翌日上午,张明轩又来请脉,边给程悠若把着脉,边道:“小主昨晚可听到慎刑司里的惨叫了?”
“自是听到了”,程悠若医一声苦笑,道,“这帝宫看似繁华,实际上,却是与修罗地狱无异了。曹娇娥虽说嚣张得有些讨人厌,但是也罪不至此。她不过是蠢笨一些,便被人害到如此境地。”
“人可死了吧?我昨晚听着,到了后半夜,便没声音了。”想起昨晚那声声叫喊,程悠若的心里,还是有些不寒而栗。

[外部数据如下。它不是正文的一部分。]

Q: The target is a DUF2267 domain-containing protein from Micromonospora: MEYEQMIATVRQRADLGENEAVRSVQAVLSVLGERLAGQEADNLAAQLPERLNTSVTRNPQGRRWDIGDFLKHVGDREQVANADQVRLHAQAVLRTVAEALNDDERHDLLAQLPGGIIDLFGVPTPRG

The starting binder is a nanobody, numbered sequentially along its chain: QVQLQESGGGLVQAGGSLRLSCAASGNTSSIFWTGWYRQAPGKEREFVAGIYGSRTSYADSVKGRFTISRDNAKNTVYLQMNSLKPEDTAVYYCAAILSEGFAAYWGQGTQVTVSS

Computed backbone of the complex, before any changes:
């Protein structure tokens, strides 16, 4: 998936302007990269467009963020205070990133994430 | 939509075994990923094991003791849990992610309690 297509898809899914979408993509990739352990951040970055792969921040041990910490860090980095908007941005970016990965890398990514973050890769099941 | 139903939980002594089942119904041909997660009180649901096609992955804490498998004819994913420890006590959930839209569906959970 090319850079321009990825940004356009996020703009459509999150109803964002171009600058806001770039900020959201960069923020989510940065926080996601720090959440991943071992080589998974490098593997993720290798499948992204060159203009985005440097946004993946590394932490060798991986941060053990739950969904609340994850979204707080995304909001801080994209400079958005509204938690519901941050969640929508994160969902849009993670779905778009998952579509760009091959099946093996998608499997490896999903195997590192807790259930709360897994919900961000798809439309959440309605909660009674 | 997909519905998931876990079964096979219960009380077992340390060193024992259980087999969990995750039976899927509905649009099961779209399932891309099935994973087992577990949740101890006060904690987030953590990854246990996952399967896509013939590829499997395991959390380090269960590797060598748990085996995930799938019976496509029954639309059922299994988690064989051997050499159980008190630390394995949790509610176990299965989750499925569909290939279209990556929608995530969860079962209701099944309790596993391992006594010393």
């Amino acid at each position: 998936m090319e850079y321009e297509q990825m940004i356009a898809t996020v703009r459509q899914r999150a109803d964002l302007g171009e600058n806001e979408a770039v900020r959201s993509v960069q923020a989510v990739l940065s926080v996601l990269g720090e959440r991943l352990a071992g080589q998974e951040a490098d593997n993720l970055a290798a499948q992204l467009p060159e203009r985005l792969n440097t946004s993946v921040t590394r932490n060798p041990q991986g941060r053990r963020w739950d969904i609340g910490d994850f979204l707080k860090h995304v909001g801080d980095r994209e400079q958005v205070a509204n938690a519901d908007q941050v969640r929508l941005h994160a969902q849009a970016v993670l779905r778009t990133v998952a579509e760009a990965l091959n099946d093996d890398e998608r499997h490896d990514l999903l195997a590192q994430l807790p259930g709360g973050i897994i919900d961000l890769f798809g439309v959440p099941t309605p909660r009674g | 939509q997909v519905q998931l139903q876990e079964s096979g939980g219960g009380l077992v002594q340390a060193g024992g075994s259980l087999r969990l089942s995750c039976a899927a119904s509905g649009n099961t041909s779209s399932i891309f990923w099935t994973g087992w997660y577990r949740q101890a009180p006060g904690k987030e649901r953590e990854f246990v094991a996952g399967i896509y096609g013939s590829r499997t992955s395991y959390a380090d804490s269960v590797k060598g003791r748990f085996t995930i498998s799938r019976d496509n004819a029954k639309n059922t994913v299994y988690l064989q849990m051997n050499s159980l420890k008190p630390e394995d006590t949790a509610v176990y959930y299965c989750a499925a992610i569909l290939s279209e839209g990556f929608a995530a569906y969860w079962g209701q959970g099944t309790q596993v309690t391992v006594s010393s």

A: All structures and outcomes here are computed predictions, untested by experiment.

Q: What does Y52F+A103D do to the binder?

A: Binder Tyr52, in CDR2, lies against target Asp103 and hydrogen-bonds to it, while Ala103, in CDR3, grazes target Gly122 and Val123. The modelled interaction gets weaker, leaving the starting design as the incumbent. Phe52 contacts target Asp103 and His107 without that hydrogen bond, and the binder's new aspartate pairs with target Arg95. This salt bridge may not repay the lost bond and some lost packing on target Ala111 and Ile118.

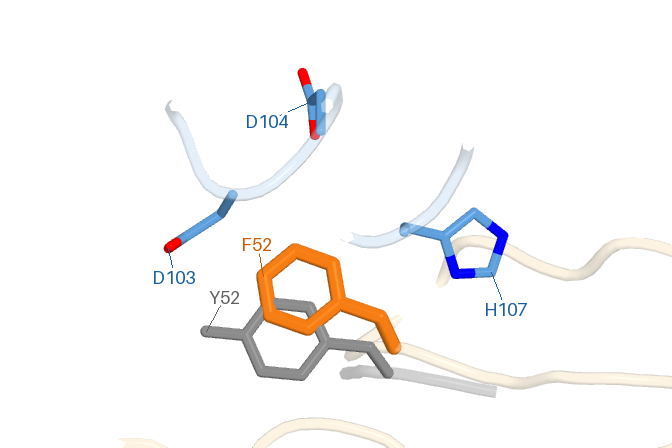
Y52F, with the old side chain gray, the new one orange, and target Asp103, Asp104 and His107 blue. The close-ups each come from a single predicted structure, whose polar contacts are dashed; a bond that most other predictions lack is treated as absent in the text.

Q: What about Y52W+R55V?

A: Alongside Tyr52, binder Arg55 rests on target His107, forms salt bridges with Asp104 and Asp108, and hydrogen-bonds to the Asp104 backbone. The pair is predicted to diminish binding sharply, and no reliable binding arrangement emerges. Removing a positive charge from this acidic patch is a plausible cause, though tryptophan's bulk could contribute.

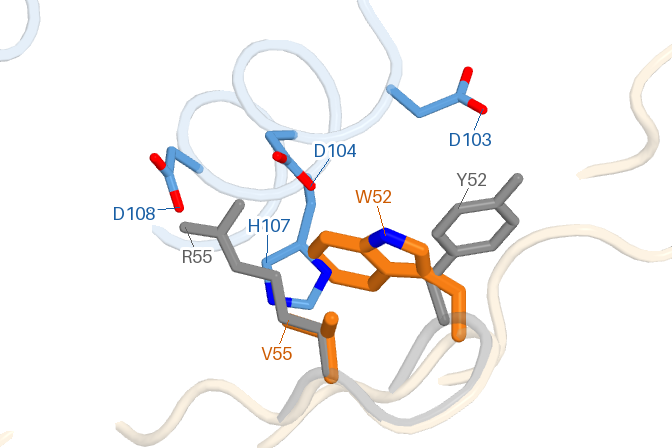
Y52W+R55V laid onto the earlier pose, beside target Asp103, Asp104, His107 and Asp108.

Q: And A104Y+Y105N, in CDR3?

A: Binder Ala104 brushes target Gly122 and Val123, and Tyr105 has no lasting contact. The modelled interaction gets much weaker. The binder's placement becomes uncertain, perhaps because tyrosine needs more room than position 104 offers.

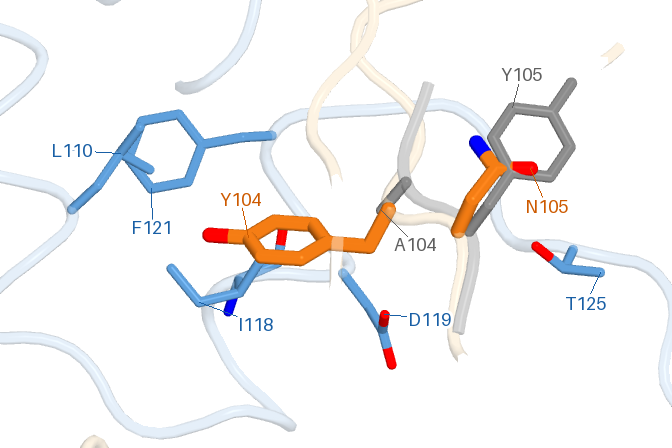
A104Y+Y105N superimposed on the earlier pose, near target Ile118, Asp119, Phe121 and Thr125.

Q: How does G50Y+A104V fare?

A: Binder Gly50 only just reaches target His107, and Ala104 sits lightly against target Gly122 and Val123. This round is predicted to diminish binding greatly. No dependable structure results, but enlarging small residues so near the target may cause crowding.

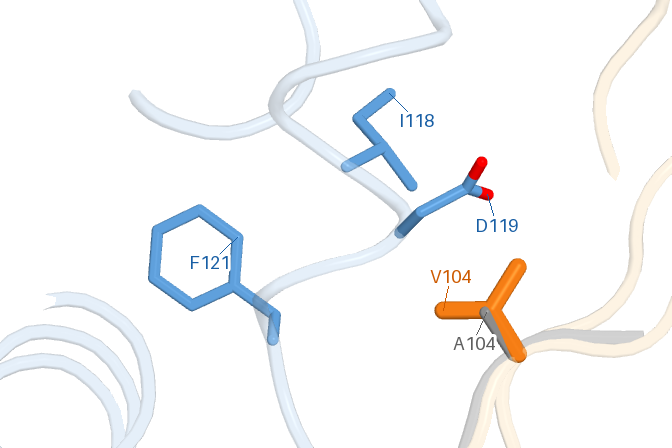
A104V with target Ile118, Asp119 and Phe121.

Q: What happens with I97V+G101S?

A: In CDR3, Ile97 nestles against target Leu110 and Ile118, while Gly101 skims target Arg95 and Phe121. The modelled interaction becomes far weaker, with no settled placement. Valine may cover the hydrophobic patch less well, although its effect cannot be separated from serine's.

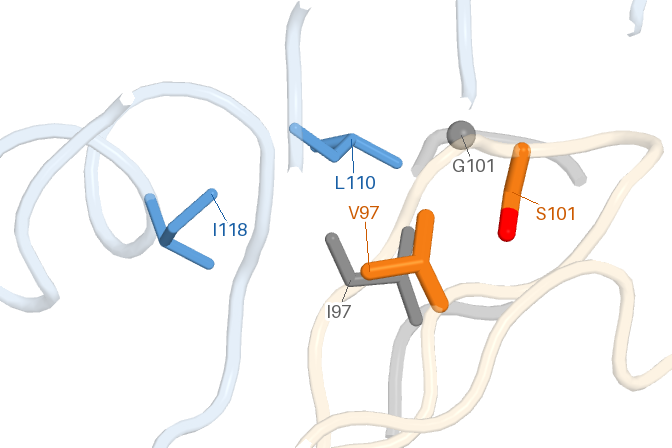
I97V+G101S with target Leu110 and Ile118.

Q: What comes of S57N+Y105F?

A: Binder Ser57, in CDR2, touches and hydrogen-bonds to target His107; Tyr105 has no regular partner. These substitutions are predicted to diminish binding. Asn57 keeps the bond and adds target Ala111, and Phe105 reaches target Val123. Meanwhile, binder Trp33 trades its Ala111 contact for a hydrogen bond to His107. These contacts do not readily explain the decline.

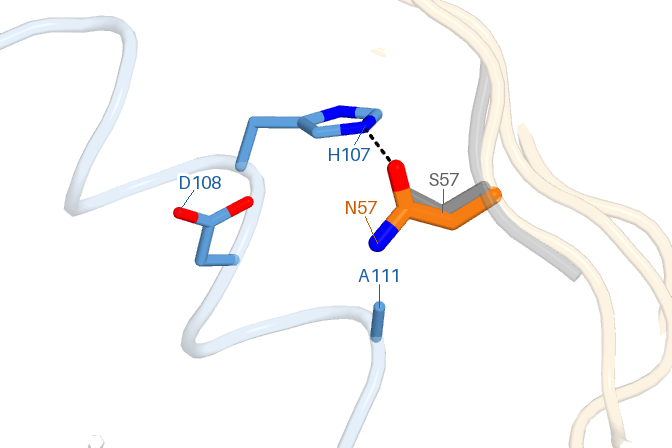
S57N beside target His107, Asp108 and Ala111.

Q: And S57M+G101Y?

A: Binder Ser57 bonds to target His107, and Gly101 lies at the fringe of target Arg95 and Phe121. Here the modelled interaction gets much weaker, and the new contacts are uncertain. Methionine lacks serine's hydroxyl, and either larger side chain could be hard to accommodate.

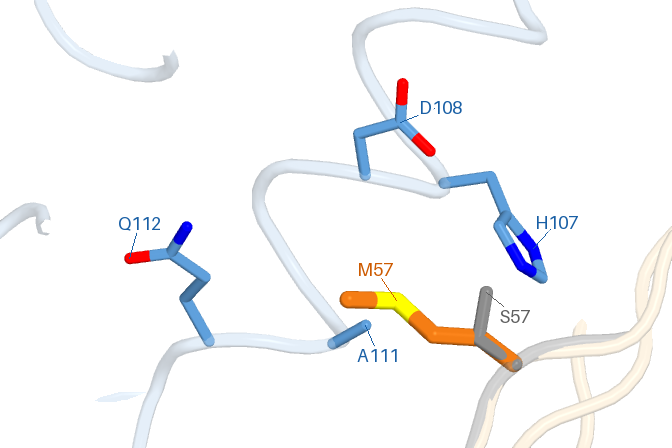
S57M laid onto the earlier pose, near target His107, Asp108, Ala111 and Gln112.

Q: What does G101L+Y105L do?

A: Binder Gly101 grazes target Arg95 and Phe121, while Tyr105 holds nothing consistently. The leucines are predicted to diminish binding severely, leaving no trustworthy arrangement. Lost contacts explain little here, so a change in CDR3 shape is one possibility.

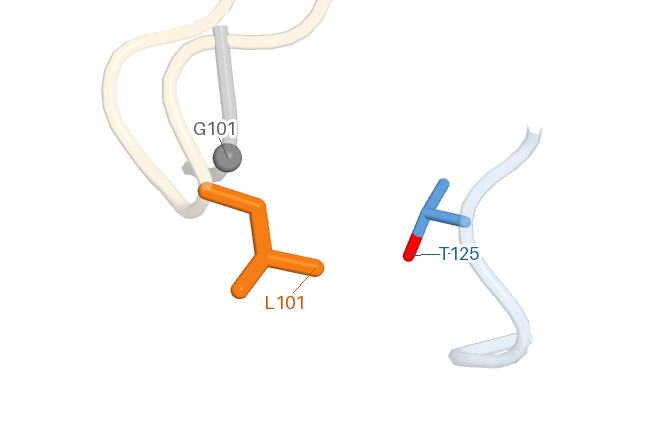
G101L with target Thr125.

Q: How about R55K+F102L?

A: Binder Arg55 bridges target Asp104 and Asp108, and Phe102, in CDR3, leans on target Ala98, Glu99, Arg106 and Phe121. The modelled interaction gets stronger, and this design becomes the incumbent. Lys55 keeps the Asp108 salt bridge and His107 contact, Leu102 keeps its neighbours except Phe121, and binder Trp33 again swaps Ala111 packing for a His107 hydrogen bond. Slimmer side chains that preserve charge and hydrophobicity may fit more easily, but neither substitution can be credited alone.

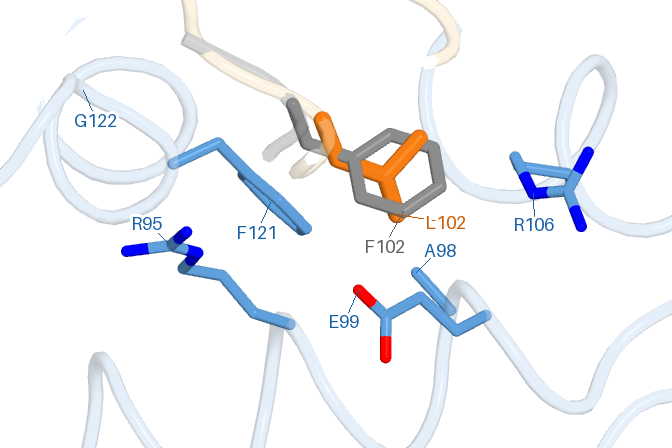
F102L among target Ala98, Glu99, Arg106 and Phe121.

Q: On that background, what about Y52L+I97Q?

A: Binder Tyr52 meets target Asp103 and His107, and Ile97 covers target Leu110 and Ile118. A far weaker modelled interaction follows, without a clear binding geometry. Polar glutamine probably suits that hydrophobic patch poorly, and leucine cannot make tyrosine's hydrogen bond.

荣苑所在的位置,因为偏僻,所以距离慎刑司也近,这慎刑司里的声音,她是听得再真切不过的。
入夜之时,本已经睡得深沉,却是忽听一声凄厉惨叫划破夜空。还夹杂着泼骂之声,不外乎是一些挣扎着说“没害人”之语。可是一旦落入了慎刑司,谁能在乎真相是什么呢?
慎刑司里的嬷嬷太监,全都听从华贵妃的指示。只要华贵妃说人是曹娇娥杀的,那么她们总有办法,让曹娇娥认罪。
“华曦月,我做鬼也不会放过你的——早晚有一天,你会落得和我一样的下场——”这曹娇娥拼尽了全力,喊出的最后一句话。
程悠若倒真希望她能够一语成谶。
“一早便被扔到乱葬岗去了。据说早朝之时,曹尚书已经被罢了官。陛下已经下旨,将曹家男丁流放西疆去戍边了,女眷则全部收入京舞坊为妓”,张明轩道,“虽说害死皇子乃是重罪,但是这后宫之事,又如何能如此大肆在朝堂之上定论?陛下这么做,实在是有些……”
张明轩忽而意识到自己多言,便不敢在说下去。
程悠若却是道:“无妨,我心里倒是与你想得相同。这样做,未免有些太狠了。戍边倒还好一些,虽说苦寒,倒也不至于失了尊严、也不至于会死;但是女子皆为娼妓,这要毁了多少女子的一生?”
“况且,这事情原本也不可能是曹娇娥为之”,程悠若倒是毫不避讳,直接道,“张大人,用人不疑,疑人不用。我既用了你,自是信得过你。华贵妃那边,可查出破绽了?”